[[ RECORDS SHOWN, beginning ]]

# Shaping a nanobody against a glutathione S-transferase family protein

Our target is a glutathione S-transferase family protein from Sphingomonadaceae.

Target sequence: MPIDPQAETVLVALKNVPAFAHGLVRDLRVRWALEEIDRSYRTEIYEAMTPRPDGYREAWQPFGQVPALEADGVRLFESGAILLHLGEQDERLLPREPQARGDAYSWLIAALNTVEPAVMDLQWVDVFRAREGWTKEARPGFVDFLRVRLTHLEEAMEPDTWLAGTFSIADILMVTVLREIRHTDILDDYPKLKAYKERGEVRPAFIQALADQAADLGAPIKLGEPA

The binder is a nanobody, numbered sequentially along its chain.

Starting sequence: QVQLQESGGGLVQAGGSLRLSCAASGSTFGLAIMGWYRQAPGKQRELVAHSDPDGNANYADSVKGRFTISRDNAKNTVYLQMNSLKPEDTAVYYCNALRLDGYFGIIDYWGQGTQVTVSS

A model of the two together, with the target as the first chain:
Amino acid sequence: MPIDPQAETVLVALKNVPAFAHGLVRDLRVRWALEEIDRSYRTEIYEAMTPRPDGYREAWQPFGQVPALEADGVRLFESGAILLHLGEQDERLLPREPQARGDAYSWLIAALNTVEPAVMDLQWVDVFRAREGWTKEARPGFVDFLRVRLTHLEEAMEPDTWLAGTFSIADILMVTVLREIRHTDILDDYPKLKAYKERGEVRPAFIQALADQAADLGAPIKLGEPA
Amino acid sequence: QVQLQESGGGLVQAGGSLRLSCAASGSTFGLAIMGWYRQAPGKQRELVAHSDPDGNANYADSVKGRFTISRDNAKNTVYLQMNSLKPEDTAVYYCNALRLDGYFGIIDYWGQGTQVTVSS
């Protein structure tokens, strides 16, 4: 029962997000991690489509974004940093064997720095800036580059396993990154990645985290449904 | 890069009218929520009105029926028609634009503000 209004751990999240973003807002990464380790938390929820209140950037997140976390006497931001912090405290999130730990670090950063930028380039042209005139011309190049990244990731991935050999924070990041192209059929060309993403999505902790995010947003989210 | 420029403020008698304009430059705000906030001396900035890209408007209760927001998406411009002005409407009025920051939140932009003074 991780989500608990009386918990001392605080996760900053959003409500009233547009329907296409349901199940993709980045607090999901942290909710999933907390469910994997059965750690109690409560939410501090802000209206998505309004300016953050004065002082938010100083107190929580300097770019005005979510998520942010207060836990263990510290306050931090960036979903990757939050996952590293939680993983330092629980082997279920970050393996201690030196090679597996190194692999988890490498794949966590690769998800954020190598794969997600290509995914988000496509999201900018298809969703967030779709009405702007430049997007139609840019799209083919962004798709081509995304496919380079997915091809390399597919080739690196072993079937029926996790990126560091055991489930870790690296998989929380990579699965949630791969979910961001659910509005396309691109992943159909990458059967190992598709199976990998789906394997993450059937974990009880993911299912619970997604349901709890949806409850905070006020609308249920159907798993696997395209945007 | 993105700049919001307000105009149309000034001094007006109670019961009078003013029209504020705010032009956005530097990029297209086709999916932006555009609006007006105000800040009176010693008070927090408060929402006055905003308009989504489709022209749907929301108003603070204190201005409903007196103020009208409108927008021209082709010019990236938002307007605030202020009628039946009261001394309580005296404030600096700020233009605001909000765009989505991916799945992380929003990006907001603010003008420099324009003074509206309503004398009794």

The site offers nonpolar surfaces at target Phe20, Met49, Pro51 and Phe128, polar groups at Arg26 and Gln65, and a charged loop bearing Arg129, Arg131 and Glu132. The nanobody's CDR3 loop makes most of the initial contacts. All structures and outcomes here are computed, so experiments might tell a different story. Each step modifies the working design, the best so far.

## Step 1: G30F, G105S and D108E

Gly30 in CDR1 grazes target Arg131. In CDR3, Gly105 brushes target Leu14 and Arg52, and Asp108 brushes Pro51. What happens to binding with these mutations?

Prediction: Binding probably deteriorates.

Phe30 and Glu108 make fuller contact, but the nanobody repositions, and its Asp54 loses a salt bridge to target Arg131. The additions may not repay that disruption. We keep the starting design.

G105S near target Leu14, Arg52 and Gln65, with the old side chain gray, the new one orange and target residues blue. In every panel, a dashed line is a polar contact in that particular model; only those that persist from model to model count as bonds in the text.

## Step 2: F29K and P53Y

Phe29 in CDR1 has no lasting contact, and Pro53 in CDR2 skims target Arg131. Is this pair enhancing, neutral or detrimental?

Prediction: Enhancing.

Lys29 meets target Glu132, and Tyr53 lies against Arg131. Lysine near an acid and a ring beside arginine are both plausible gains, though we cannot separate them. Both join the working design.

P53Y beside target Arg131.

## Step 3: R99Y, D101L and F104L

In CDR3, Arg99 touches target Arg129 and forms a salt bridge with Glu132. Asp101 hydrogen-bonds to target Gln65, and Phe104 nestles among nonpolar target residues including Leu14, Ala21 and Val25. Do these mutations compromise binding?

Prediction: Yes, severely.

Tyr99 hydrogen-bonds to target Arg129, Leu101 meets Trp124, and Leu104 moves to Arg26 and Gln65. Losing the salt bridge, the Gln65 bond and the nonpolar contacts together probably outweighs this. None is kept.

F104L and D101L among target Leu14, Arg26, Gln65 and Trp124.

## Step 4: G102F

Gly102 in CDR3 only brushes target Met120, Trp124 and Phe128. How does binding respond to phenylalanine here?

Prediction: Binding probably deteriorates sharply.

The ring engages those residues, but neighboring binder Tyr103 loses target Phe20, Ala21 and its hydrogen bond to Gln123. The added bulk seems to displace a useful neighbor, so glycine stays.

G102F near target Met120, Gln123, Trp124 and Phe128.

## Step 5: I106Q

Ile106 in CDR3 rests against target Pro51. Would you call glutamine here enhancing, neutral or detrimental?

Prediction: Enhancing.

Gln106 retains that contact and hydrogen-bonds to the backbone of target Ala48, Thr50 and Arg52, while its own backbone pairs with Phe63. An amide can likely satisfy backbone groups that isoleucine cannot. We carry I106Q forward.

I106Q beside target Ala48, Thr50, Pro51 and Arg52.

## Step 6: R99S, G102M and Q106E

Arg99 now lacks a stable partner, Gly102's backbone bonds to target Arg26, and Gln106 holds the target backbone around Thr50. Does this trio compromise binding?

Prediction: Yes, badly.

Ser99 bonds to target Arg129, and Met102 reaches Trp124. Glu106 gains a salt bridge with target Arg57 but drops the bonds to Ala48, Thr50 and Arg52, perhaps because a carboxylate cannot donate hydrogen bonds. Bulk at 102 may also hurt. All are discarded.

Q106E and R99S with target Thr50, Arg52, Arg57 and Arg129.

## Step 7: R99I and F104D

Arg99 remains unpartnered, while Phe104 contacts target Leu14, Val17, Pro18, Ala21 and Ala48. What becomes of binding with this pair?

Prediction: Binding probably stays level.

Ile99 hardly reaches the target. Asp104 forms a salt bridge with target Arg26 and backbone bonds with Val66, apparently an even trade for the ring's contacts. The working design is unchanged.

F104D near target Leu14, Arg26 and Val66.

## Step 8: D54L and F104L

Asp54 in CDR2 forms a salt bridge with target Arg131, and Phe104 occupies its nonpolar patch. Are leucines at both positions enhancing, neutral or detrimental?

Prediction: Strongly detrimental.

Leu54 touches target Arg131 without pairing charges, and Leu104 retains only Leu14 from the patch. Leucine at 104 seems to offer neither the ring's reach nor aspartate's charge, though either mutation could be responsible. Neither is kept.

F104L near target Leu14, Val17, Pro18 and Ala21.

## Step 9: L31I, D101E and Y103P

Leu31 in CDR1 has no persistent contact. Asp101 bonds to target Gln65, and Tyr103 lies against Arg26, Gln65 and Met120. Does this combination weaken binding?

[[ RECORDS SHOWN, end ]]

▸ ASSIGNED TASK: Return only the part of the records above that opens with the line containing "Gly102 in CDR3" and closes with the line containing "## Step 5: I106Q", ends included.

▸ RESULT FOR THIS EXERCISE:
Gly102 in CDR3 only brushes target Met120, Trp124 and Phe128. How does binding respond to phenylalanine here?

Prediction: Binding probably deteriorates sharply.

The ring engages those residues, but neighboring binder Tyr103 loses target Phe20, Ala21 and its hydrogen bond to Gln123. The added bulk seems to displace a useful neighbor, so glycine stays.

G102F near target Met120, Gln123, Trp124 and Phe128.

## Step 5: I106Q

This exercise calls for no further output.